======== Excerpted records
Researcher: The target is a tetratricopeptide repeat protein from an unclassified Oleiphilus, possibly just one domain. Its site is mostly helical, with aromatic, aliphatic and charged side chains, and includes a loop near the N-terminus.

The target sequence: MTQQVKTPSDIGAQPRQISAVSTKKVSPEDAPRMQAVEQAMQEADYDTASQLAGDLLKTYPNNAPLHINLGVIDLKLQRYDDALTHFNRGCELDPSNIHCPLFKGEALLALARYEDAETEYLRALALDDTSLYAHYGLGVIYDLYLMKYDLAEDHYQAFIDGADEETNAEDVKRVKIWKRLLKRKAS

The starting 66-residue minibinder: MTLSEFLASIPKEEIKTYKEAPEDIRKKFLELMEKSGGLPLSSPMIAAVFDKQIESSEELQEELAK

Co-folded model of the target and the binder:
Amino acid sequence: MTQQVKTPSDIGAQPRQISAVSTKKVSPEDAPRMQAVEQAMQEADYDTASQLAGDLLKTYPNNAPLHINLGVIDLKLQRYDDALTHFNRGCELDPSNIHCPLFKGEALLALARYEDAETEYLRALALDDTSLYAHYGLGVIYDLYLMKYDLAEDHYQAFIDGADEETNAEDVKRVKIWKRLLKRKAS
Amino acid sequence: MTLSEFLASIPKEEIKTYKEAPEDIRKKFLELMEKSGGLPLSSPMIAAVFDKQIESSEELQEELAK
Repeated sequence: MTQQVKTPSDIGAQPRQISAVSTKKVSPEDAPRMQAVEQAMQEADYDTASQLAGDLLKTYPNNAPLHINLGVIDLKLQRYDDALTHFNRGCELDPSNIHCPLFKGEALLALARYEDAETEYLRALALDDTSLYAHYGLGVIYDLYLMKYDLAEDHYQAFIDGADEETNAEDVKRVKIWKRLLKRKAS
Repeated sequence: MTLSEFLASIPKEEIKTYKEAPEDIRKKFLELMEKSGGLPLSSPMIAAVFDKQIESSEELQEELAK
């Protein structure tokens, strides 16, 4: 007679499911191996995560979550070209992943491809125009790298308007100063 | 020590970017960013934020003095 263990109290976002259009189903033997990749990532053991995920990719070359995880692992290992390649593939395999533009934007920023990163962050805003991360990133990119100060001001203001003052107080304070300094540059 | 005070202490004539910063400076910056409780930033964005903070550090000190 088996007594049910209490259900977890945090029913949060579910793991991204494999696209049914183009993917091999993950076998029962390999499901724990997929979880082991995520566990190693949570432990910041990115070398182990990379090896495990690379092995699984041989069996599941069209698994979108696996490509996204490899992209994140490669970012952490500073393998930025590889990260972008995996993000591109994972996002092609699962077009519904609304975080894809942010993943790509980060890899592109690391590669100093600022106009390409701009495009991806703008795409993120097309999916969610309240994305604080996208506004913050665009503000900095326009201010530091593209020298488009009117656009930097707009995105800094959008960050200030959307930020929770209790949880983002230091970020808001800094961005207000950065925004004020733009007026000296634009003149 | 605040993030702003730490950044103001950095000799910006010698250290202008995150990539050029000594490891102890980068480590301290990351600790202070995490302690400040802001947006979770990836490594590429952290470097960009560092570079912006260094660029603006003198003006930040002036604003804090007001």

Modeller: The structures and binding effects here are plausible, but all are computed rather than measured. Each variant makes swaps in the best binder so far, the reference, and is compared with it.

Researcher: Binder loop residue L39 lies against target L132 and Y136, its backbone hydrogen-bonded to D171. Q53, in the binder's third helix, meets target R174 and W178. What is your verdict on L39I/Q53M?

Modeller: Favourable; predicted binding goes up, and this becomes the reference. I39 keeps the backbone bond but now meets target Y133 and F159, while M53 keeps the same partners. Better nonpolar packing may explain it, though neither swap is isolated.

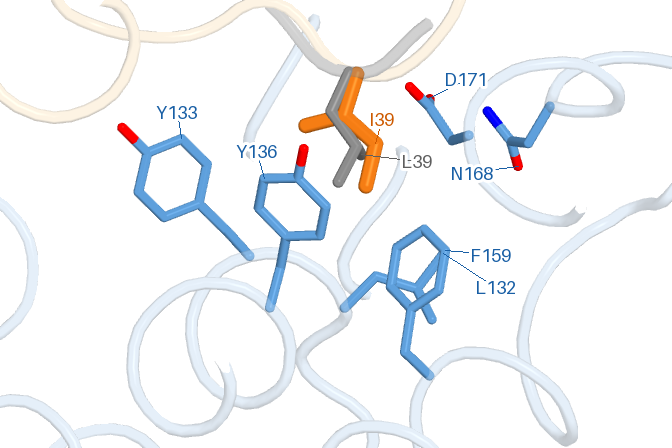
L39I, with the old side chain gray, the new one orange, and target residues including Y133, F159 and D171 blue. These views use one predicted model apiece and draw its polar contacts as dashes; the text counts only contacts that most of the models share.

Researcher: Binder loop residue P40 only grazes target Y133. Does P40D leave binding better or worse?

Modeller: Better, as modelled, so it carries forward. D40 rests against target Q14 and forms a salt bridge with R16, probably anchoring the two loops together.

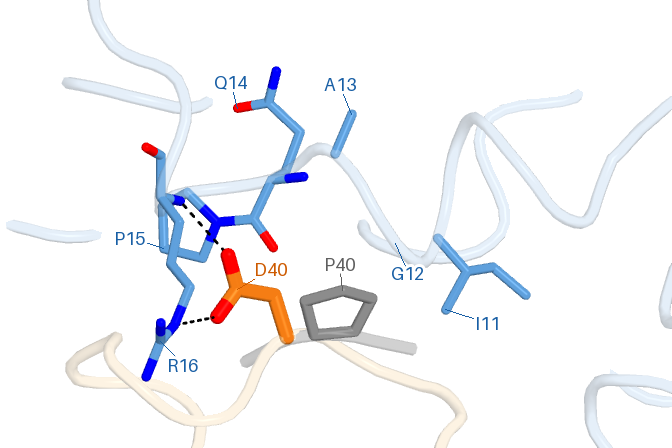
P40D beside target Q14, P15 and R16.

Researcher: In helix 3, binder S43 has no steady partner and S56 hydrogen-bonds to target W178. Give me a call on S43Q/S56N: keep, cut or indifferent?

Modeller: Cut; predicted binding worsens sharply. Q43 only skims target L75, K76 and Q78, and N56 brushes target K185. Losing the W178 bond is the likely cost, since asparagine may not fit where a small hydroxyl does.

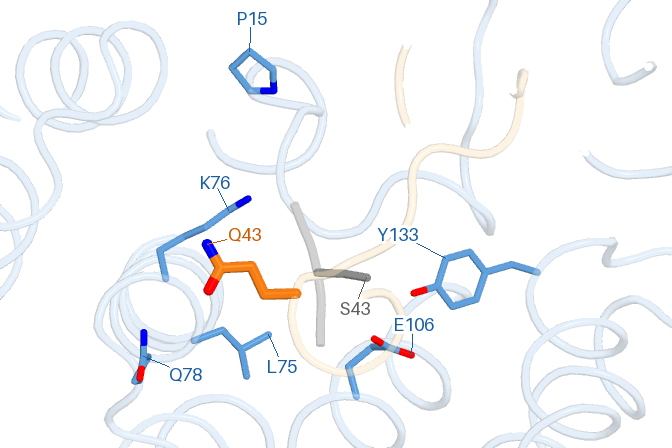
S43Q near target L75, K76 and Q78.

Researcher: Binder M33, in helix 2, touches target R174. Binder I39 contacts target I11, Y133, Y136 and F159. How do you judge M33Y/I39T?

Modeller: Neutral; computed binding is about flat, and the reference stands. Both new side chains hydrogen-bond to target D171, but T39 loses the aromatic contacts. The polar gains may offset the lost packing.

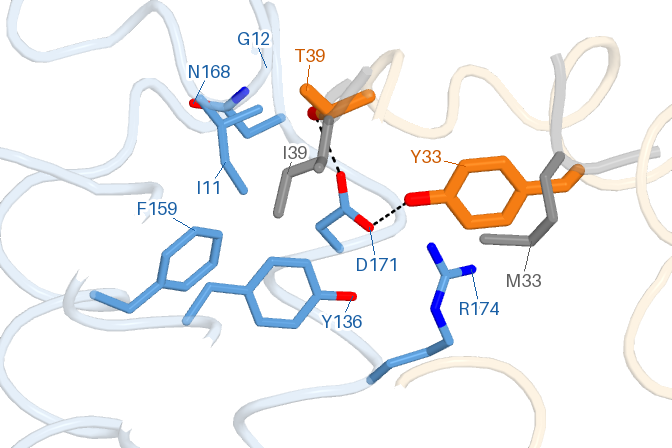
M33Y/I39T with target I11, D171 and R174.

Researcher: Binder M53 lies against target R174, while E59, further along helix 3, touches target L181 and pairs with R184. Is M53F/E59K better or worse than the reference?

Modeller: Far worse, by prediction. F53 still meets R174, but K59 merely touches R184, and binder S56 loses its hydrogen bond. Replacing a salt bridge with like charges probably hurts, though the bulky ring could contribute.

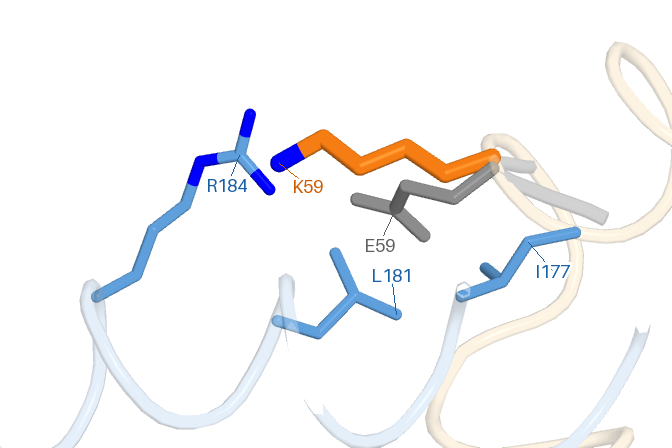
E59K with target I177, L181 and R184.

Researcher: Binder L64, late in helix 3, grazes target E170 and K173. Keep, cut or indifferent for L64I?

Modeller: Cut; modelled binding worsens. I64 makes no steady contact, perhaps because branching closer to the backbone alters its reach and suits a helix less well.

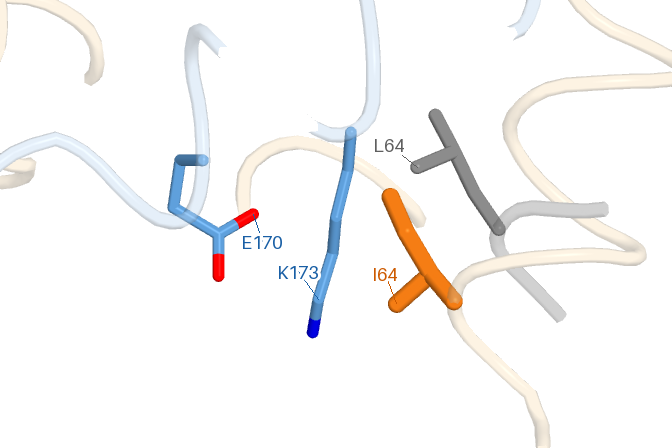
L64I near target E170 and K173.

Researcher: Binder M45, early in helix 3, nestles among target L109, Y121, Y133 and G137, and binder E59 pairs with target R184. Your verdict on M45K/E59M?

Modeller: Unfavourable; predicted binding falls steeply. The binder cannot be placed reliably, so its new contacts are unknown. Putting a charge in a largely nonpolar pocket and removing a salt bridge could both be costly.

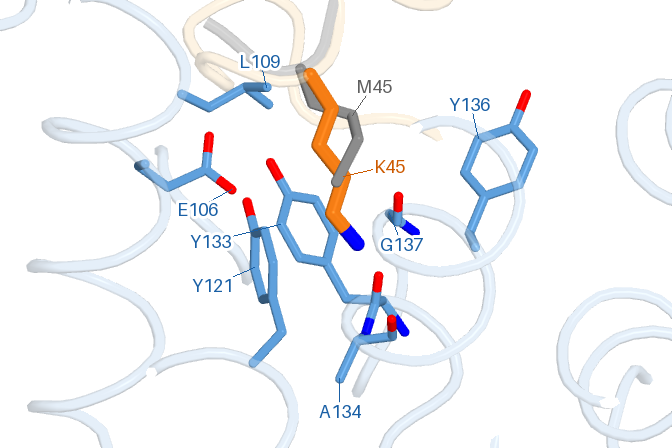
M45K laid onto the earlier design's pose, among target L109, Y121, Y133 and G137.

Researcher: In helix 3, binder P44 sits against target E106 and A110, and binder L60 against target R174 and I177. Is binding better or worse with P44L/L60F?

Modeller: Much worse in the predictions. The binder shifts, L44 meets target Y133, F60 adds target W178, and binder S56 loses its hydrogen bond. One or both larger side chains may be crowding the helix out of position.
================
> _Your objective_: Copy the lines of the records, beginning where the line containing "Researcher: Binder M45, early" appears and continuing through the final line, exactly and with no pictures.

> _Completed task_:
Researcher: Binder M45, early in helix 3, nestles among target L109, Y121, Y133 and G137, and binder E59 pairs with target R184. Your verdict on M45K/E59M?

Modeller: Unfavourable; predicted binding falls steeply. The binder cannot be placed reliably, so its new contacts are unknown. Putting a charge in a largely nonpolar pocket and removing a salt bridge could both be costly.

M45K laid onto the earlier design's pose, among target L109, Y121, Y133 and G137.

Researcher: In helix 3, binder P44 sits against target E106 and A110, and binder L60 against target R174 and I177. Is binding better or worse with P44L/L60F?

Modeller: Much worse in the predictions. The binder shifts, L44 meets target Y133, F60 adds target W178, and binder S56 loses its hydrogen bond. One or both larger side chains may be crowding the helix out of position.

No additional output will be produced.